- Task prompt
The reply should hold every record, copied exactly.

*** Opening Records provided ***

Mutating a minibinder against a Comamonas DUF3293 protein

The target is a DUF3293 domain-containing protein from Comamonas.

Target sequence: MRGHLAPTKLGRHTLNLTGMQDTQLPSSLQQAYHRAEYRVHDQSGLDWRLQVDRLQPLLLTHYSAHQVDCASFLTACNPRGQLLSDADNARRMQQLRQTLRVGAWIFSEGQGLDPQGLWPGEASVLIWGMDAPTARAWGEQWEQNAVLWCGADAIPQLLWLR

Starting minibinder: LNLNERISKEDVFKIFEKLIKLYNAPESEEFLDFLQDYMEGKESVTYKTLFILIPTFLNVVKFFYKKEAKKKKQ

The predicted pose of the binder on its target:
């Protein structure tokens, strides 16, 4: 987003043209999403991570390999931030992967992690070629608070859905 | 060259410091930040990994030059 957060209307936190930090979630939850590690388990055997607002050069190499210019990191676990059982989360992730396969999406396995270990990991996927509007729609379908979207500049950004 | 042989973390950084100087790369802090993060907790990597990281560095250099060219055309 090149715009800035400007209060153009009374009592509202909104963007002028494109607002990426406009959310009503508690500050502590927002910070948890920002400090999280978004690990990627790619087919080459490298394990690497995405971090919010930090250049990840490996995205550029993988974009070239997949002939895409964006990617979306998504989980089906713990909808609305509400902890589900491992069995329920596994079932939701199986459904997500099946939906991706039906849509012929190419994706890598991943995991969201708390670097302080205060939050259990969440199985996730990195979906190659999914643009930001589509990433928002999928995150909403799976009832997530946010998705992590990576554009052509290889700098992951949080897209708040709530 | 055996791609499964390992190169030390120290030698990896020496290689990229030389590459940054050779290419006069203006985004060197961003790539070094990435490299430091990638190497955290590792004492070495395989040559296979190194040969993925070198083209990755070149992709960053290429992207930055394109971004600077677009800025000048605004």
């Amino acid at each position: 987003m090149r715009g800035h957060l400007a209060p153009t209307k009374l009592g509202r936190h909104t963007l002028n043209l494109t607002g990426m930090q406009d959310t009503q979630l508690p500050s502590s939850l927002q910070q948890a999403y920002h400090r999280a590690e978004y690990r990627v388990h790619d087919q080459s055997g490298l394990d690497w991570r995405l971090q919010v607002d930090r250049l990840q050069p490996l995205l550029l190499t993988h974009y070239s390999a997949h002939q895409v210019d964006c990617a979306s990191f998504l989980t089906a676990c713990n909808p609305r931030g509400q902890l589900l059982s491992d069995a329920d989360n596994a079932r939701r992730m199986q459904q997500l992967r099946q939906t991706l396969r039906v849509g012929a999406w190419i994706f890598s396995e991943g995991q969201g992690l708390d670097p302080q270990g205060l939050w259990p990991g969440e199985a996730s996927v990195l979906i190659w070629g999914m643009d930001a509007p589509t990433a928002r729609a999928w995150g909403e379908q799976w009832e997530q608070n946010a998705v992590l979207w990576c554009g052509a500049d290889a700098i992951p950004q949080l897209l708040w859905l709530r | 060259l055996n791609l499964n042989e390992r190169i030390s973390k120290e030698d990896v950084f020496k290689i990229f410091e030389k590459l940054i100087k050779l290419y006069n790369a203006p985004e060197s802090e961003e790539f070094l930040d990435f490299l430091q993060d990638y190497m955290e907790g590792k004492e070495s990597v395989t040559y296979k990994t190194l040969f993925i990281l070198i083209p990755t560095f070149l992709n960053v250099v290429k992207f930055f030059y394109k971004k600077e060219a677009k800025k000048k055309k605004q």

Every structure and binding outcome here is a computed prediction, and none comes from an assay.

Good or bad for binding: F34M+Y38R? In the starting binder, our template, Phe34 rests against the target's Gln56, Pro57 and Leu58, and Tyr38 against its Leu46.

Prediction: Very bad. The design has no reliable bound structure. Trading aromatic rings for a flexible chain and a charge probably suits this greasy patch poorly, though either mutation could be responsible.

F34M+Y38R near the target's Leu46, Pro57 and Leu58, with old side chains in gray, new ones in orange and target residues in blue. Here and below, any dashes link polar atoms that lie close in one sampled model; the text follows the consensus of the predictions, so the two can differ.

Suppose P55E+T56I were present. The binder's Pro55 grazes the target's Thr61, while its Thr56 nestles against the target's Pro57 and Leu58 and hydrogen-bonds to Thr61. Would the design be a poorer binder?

*** Closing Records provided ***

- Answer area
Mutating a minibinder against a Comamonas DUF3293 protein

The target is a DUF3293 domain-containing protein from Comamonas.

Target sequence: MRGHLAPTKLGRHTLNLTGMQDTQLPSSLQQAYHRAEYRVHDQSGLDWRLQVDRLQPLLLTHYSAHQVDCASFLTACNPRGQLLSDADNARRMQQLRQTLRVGAWIFSEGQGLDPQGLWPGEASVLIWGMDAPTARAWGEQWEQNAVLWCGADAIPQLLWLR

Starting minibinder: LNLNERISKEDVFKIFEKLIKLYNAPESEEFLDFLQDYMEGKESVTYKTLFILIPTFLNVVKFFYKKEAKKKKQ

The predicted pose of the binder on its target:
């Protein structure tokens, strides 16, 4: 987003043209999403991570390999931030992967992690070629608070859905 | 060259410091930040990994030059 957060209307936190930090979630939850590690388990055997607002050069190499210019990191676990059982989360992730396969999406396995270990990991996927509007729609379908979207500049950004 | 042989973390950084100087790369802090993060907790990597990281560095250099060219055309 090149715009800035400007209060153009009374009592509202909104963007002028494109607002990426406009959310009503508690500050502590927002910070948890920002400090999280978004690990990627790619087919080459490298394990690497995405971090919010930090250049990840490996995205550029993988974009070239997949002939895409964006990617979306998504989980089906713990909808609305509400902890589900491992069995329920596994079932939701199986459904997500099946939906991706039906849509012929190419994706890598991943995991969201708390670097302080205060939050259990969440199985996730990195979906190659999914643009930001589509990433928002999928995150909403799976009832997530946010998705992590990576554009052509290889700098992951949080897209708040709530 | 055996791609499964390992190169030390120290030698990896020496290689990229030389590459940054050779290419006069203006985004060197961003790539070094990435490299430091990638190497955290590792004492070495395989040559296979190194040969993925070198083209990755070149992709960053290429992207930055394109971004600077677009800025000048605004």
């Amino acid at each position: 987003m090149r715009g800035h957060l400007a209060p153009t209307k009374l009592g509202r936190h909104t963007l002028n043209l494109t607002g990426m930090q406009d959310t009503q979630l508690p500050s502590s939850l927002q910070q948890a999403y920002h400090r999280a590690e978004y690990r990627v388990h790619d087919q080459s055997g490298l394990d690497w991570r995405l971090q919010v607002d930090r250049l990840q050069p490996l995205l550029l190499t993988h974009y070239s390999a997949h002939q895409v210019d964006c990617a979306s990191f998504l989980t089906a676990c713990n909808p609305r931030g509400q902890l589900l059982s491992d069995a329920d989360n596994a079932r939701r992730m199986q459904q997500l992967r099946q939906t991706l396969r039906v849509g012929a999406w190419i994706f890598s396995e991943g995991q969201g992690l708390d670097p302080q270990g205060l939050w259990p990991g969440e199985a996730s996927v990195l979906i190659w070629g999914m643009d930001a509007p589509t990433a928002r729609a999928w995150g909403e379908q799976w009832e997530q608070n946010a998705v992590l979207w990576c554009g052509a500049d290889a700098i992951p950004q949080l897209l708040w859905l709530r | 060259l055996n791609l499964n042989e390992r190169i030390s973390k120290e030698d990896v950084f020496k290689i990229f410091e030389k590459l940054i100087k050779l290419y006069n790369a203006p985004e060197s802090e961003e790539f070094l930040d990435f490299l430091q993060d990638y190497m955290e907790g590792k004492e070495s990597v395989t040559y296979k990994t190194l040969f993925i990281l070198i083209p990755t560095f070149l992709n960053v250099v290429k992207f930055f030059y394109k971004k600077e060219a677009k800025k000048k055309k605004q």

Every structure and binding outcome here is a computed prediction, and none comes from an assay.

Good or bad for binding: F34M+Y38R? In the starting binder, our template, Phe34 rests against the target's Gln56, Pro57 and Leu58, and Tyr38 against its Leu46.

Prediction: Very bad. The design has no reliable bound structure. Trading aromatic rings for a flexible chain and a charge probably suits this greasy patch poorly, though either mutation could be responsible.

F34M+Y38R near the target's Leu46, Pro57 and Leu58, with old side chains in gray, new ones in orange and target residues in blue. Here and below, any dashes link polar atoms that lie close in one sampled model; the text follows the consensus of the predictions, so the two can differ.

Suppose P55E+T56I were present. The binder's Pro55 grazes the target's Thr61, while its Thr56 nestles against the target's Pro57 and Leu58 and hydrogen-bonds to Thr61. Would the design be a poorer binder?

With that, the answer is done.